中文摘要：

提出了一种对矩形离子阱进行仿真设计和优化的方法。该方法以数值分析为基础，对离子在矩形离子阱中的运动进行分析，得到相应的离子运动二阶微分方程。然后使用数值分析的Runge—Kutta法，对此二阶微分方程进行求解，可以得到理想状态下离子在离子阱中稳定的条件，从而完成对矩形离子阱的设计和优化。采用本方法，设计并优化了一种矩形离子阱，质量范围最大为260amu／e，使用乙醇作为目标样品，紫外灯源作为离子源，法拉第筒作为检测器，对该矩形离子阱进行了质谱实验，成功得到了质谱结果，验证了所提出的数值分析仿真优化方法的实用性和正确性。本方法简单易行，便于修改，针对性强，可对多个参数使用循环遍历的方式来寻找最优值，特别适用于对未知结构或参数的探索研究。以此方法为基础可开发离子运动仿真软件，有很好的应用前景。

英文摘要：

This paper introduces a method of simulating and optimizing the rectilinear ion trap （RIT）. It proves to be in principle by the verification experiment. According tothe numerical analysis, the method gets the second order differential equations, which describe the movements of ions in the RIT. The equations are solved by Runge-Kutta method and the conditions for stability of ion in the ion trap are obtained under ideal conditions. The conditions present the ability of catching and trapping the ions by the RIT. ARIT is optimized and designed according to the optimal conditions. The ethanol vapor is ionized by a UV discharge lamp and the RIT is used as a mass analyzer during the verification experiment. The ethanol ions are detected by a Faraday cup. The mass spectrum of ethanol is successfully obtained and the method is proved to be practical and correct. Mass range is up to 260 amu/e. The numerical analysis is simple, easy to modify and well-targeted.
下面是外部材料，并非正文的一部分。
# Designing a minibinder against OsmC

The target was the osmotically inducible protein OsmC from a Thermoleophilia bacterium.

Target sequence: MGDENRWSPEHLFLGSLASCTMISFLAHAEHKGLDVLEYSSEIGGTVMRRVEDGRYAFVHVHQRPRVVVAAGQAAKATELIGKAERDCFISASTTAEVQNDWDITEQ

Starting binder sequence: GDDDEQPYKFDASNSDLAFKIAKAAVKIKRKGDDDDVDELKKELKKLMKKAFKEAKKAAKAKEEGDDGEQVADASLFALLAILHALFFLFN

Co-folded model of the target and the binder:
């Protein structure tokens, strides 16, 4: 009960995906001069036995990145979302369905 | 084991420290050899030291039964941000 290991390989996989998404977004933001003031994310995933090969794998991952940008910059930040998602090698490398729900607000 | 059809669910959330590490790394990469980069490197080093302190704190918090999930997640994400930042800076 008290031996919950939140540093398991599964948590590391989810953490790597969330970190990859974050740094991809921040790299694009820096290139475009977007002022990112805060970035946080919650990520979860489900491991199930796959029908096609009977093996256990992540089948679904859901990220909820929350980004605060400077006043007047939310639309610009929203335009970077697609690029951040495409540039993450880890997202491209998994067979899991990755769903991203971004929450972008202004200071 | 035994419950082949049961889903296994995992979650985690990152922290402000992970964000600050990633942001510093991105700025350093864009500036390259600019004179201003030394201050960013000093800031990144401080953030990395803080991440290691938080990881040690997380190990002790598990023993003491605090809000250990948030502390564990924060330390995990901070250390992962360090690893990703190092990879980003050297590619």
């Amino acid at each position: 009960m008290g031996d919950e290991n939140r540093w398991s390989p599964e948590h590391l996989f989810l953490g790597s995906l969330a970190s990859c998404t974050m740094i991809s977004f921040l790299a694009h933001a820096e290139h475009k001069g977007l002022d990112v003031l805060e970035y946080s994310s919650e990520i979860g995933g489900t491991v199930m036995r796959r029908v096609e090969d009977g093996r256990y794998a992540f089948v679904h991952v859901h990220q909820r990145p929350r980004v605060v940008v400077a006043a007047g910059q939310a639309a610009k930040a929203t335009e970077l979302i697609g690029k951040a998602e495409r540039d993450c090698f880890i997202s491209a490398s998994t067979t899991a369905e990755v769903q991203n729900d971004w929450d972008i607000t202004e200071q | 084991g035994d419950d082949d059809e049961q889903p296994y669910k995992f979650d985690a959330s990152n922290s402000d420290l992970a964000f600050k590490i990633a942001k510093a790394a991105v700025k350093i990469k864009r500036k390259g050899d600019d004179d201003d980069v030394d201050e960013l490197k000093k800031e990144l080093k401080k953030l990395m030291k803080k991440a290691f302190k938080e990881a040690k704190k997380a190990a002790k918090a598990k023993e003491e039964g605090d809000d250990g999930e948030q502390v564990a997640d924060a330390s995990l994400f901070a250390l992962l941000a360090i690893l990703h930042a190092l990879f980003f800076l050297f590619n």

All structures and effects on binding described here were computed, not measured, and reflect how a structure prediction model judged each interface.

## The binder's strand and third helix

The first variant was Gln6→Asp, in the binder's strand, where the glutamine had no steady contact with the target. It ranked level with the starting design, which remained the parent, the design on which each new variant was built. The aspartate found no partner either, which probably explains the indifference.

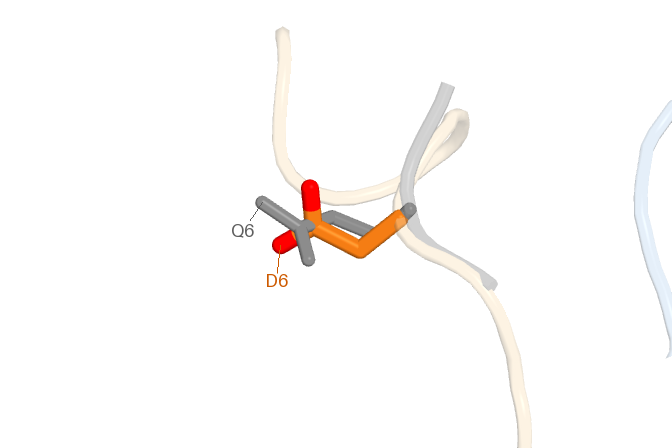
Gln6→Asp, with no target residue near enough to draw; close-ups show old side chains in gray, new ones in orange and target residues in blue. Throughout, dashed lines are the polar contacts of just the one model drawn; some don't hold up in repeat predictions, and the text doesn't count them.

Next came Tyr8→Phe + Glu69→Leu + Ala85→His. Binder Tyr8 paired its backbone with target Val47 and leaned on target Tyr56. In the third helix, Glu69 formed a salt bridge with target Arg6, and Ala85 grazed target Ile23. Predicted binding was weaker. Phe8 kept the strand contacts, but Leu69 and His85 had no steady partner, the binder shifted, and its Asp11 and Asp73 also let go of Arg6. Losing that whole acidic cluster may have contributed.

The loops can be used to find out the optimal structure and parameter, so the method is well suitable for the researches of RIT. The simulation software could be developed based on it. The method is of high maneuverability and possesses a vast range of application prospect.